▶ [TASK TO COMPLETE]:
Look below for the line containing "D108Y beside the target's H55."; from there, print each line exactly up to and including the line containing "S52N next to the target's D33 and D34.", and stop.

Data entries:
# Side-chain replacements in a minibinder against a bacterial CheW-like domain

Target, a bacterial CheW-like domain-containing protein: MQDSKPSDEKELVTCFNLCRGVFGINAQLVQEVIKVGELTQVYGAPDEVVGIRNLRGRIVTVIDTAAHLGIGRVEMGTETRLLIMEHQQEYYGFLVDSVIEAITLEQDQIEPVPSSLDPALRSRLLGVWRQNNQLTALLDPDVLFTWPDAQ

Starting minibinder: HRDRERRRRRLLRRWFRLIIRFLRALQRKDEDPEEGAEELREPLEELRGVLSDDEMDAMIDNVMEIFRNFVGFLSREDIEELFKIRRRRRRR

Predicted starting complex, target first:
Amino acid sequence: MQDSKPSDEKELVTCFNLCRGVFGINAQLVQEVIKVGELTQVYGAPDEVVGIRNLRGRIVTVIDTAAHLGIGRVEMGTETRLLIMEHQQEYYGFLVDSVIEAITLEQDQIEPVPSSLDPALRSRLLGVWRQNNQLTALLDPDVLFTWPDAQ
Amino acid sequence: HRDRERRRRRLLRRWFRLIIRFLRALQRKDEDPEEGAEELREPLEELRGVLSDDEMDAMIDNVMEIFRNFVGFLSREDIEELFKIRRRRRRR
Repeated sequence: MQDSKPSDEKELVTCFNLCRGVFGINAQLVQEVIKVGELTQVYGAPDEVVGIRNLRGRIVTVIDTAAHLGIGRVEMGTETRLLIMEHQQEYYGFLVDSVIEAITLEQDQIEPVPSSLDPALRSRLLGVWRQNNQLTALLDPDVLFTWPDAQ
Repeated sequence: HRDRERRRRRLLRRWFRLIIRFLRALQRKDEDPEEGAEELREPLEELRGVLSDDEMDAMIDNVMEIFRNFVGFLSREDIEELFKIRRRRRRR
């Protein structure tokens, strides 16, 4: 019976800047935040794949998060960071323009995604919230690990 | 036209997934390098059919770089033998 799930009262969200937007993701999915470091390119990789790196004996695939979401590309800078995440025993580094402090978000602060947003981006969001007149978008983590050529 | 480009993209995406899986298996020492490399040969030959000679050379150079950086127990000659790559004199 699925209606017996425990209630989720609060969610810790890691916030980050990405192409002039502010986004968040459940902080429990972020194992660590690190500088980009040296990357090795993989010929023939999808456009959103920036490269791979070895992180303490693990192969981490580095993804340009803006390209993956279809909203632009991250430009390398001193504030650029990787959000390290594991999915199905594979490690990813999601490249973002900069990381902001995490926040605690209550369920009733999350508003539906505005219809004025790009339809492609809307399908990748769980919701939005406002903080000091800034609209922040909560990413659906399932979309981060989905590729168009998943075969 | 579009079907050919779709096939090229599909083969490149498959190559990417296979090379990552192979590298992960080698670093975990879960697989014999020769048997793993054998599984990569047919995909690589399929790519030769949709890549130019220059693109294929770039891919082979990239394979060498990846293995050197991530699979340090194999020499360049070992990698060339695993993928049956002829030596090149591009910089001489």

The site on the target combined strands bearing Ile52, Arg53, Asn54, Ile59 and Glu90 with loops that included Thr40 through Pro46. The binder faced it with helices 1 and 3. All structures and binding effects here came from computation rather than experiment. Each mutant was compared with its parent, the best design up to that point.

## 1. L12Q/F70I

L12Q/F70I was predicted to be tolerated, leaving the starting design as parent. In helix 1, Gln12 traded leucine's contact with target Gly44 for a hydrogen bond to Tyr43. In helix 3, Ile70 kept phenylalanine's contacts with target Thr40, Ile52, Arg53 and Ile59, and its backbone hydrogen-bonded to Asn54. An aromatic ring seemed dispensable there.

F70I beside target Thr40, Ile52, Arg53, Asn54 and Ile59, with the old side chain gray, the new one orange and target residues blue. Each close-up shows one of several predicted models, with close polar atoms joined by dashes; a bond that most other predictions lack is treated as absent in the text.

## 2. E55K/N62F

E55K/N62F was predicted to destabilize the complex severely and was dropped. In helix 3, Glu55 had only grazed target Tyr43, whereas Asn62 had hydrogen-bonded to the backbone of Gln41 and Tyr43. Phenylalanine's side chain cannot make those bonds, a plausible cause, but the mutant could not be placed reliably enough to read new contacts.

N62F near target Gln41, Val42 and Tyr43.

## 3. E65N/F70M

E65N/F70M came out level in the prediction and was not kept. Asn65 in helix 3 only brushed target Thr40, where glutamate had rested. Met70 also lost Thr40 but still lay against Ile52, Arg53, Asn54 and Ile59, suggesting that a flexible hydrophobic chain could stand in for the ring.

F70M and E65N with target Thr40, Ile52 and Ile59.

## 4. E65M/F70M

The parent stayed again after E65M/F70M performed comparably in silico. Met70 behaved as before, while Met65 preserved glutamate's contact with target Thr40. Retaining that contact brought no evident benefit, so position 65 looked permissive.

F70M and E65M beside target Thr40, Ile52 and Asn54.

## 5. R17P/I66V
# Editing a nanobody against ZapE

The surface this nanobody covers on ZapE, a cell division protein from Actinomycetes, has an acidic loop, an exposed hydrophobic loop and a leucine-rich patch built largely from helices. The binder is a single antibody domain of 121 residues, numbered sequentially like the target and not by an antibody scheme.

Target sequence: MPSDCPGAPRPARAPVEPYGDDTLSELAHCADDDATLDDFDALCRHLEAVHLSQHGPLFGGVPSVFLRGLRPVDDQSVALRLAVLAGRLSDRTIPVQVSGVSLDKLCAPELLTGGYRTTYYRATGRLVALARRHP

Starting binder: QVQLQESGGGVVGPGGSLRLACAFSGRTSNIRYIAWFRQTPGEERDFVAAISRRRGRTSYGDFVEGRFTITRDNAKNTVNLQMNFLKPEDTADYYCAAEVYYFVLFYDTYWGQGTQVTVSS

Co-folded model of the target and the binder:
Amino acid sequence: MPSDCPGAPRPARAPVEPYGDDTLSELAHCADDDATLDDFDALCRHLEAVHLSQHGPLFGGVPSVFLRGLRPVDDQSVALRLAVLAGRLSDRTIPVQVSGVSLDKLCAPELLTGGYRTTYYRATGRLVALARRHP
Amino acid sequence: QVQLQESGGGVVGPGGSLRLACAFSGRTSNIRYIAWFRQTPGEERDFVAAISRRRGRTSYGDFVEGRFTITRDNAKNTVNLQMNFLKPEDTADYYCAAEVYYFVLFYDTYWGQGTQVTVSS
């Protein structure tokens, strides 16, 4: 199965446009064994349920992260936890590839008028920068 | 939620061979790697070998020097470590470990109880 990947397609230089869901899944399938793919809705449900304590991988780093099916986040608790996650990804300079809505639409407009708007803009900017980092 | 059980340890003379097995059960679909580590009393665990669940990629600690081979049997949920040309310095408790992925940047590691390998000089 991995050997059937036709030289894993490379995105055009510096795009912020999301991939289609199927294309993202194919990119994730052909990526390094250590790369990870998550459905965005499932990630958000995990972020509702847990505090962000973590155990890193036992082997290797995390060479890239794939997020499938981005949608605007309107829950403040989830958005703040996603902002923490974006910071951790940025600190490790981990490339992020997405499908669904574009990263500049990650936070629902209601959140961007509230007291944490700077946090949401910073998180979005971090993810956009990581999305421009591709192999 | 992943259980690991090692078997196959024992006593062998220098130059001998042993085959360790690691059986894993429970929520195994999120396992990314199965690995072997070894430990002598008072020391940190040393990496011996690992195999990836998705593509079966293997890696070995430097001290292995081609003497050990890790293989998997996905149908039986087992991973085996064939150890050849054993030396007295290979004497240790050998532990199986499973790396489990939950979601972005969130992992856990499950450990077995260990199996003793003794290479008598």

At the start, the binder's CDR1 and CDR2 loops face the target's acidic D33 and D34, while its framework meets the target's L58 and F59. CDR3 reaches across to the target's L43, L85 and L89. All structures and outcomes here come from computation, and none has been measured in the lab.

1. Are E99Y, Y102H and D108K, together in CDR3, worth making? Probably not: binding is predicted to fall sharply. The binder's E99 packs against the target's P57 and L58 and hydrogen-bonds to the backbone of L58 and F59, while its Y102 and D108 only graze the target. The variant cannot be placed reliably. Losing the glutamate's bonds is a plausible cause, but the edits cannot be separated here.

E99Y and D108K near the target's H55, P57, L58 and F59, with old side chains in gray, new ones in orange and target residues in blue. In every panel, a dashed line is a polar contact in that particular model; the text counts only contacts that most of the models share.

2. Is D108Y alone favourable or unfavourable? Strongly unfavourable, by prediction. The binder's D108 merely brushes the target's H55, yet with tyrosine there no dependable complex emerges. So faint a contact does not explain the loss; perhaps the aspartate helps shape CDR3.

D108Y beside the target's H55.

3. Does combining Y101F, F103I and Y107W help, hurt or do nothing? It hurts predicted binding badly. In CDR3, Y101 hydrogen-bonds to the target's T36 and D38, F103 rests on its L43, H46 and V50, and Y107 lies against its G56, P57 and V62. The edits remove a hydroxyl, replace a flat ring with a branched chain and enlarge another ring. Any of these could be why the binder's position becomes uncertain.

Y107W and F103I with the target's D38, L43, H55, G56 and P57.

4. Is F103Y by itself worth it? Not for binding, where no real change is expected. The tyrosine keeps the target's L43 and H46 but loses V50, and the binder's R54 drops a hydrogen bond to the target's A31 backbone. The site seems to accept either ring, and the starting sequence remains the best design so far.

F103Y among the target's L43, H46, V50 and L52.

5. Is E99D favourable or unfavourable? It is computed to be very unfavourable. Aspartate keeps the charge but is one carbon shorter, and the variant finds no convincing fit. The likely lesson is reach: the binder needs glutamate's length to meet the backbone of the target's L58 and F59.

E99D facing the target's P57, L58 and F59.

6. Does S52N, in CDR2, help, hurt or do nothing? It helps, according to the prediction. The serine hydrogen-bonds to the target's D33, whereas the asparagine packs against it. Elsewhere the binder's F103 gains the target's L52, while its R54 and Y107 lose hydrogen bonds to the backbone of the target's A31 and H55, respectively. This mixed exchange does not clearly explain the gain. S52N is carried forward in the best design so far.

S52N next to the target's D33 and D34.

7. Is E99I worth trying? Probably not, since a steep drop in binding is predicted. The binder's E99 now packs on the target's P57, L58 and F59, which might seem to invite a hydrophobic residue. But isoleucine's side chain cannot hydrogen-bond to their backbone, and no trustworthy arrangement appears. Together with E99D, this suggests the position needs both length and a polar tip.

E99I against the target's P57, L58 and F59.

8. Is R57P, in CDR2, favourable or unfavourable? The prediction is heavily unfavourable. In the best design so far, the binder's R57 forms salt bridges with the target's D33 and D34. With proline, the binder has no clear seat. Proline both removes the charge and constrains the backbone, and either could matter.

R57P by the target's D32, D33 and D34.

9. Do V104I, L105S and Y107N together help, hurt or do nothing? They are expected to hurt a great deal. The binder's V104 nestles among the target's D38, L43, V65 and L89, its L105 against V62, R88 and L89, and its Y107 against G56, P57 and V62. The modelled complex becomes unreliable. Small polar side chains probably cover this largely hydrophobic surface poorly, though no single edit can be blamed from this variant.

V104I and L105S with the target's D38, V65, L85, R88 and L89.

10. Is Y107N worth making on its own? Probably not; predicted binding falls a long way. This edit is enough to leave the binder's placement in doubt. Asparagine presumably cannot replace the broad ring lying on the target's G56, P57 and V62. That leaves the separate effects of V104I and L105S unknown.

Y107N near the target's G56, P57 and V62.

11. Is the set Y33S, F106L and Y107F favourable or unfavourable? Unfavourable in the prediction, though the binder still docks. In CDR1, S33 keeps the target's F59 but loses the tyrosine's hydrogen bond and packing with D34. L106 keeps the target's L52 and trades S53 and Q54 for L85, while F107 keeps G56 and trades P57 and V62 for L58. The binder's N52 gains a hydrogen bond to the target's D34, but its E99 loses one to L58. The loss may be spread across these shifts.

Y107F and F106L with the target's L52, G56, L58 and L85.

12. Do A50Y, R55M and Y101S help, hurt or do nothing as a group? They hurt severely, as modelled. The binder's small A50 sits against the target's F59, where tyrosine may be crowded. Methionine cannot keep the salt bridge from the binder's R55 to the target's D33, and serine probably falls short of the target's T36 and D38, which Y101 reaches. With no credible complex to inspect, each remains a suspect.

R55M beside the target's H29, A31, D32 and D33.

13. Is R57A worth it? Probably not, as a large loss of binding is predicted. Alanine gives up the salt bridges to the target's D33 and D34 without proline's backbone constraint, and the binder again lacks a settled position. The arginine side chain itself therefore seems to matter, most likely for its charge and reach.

▶ [WRITTEN REPLY]:
D108Y beside the target's H55.

3. Does combining Y101F, F103I and Y107W help, hurt or do nothing? It hurts predicted binding badly. In CDR3, Y101 hydrogen-bonds to the target's T36 and D38, F103 rests on its L43, H46 and V50, and Y107 lies against its G56, P57 and V62. The edits remove a hydroxyl, replace a flat ring with a branched chain and enlarge another ring. Any of these could be why the binder's position becomes uncertain.

Y107W and F103I with the target's D38, L43, H55, G56 and P57.

4. Is F103Y by itself worth it? Not for binding, where no real change is expected. The tyrosine keeps the target's L43 and H46 but loses V50, and the binder's R54 drops a hydrogen bond to the target's A31 backbone. The site seems to accept either ring, and the starting sequence remains the best design so far.

F103Y among the target's L43, H46, V50 and L52.

5. Is E99D favourable or unfavourable? It is computed to be very unfavourable. Aspartate keeps the charge but is one carbon shorter, and the variant finds no convincing fit. The likely lesson is reach: the binder needs glutamate's length to meet the backbone of the target's L58 and F59.

E99D facing the target's P57, L58 and F59.

6. Does S52N, in CDR2, help, hurt or do nothing? It helps, according to the prediction. The serine hydrogen-bonds to the target's D33, whereas the asparagine packs against it. Elsewhere the binder's F103 gains the target's L52, while its R54 and Y107 lose hydrogen bonds to the backbone of the target's A31 and H55, respectively. This mixed exchange does not clearly explain the gain. S52N is carried forward in the best design so far.

S52N next to the target's D33 and D34.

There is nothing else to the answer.